** Dataset excerpts **
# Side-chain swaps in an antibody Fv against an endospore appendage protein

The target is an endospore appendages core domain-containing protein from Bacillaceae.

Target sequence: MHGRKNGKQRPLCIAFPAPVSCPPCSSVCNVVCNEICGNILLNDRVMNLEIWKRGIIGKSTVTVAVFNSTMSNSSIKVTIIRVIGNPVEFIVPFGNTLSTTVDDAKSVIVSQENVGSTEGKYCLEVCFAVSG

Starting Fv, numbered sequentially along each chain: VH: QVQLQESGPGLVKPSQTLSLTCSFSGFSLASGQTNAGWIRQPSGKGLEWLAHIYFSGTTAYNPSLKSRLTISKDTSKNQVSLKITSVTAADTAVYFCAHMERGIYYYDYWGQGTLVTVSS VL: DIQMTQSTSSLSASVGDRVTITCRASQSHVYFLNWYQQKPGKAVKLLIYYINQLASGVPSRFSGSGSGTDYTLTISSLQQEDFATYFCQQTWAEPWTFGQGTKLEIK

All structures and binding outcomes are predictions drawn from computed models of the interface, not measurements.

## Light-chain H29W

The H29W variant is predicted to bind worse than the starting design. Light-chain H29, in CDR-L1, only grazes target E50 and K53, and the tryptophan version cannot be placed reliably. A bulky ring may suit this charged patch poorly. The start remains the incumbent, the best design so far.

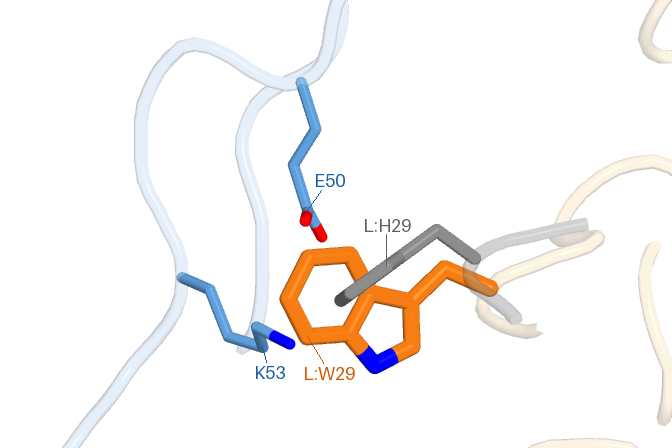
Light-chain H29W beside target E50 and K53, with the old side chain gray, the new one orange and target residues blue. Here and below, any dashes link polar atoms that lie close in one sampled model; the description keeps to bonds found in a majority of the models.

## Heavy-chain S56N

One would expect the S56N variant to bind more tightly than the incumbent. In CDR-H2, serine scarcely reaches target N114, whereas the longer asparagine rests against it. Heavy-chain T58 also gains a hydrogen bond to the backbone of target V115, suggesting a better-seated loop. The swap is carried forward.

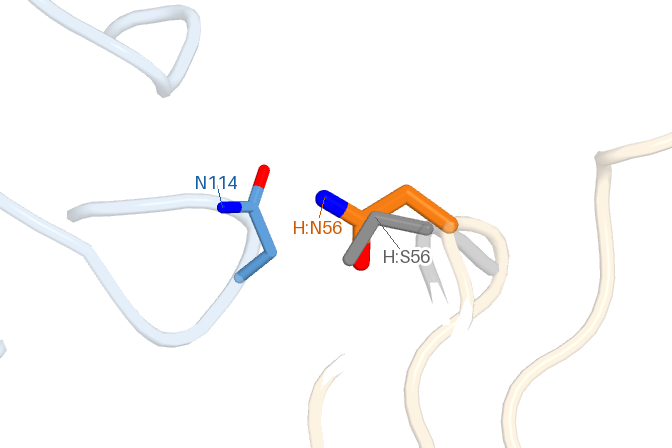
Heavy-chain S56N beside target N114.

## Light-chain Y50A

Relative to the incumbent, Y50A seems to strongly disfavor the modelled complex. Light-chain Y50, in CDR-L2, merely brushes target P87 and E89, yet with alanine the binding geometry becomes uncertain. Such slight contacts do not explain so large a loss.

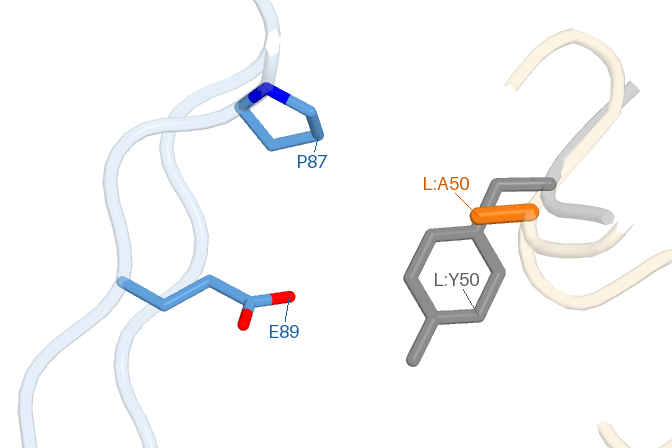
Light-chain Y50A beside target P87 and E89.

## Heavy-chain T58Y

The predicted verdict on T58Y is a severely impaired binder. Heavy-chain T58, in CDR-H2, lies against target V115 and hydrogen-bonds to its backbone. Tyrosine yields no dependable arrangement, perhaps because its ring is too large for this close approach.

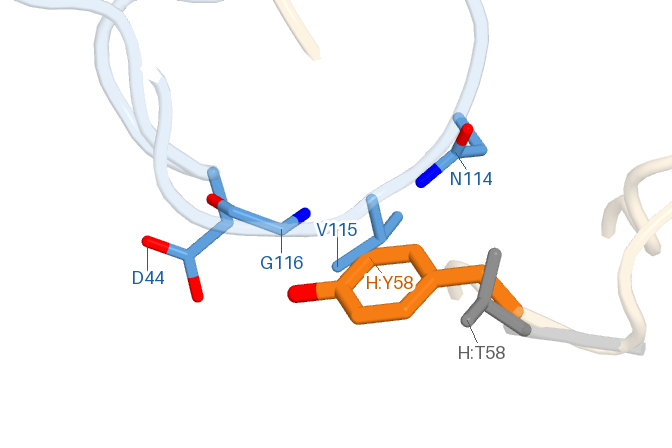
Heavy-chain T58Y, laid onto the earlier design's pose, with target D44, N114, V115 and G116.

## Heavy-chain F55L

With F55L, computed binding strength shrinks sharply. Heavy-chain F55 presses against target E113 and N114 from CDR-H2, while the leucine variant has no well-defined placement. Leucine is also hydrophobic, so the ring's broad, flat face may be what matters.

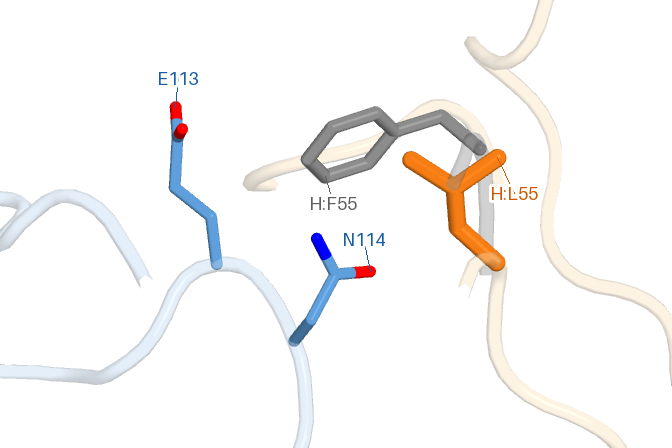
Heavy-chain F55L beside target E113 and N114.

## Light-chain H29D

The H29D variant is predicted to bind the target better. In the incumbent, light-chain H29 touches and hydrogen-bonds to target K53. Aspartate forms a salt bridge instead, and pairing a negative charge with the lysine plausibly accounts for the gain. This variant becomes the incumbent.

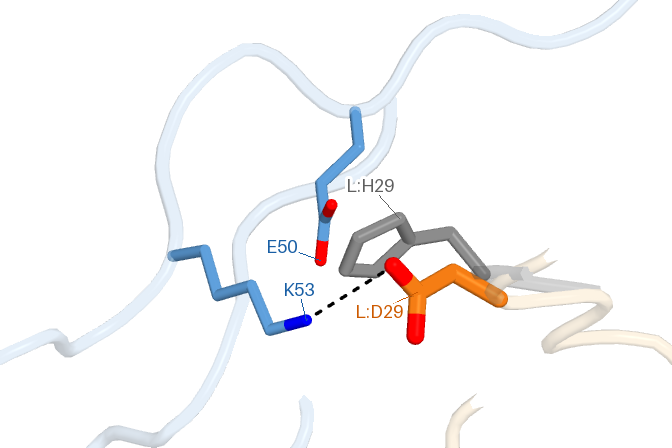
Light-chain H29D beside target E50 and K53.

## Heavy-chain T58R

** Your objective **
Lines holding the word "hydrogen" should be counted across the entries; state only how many there are.

** Reply **
3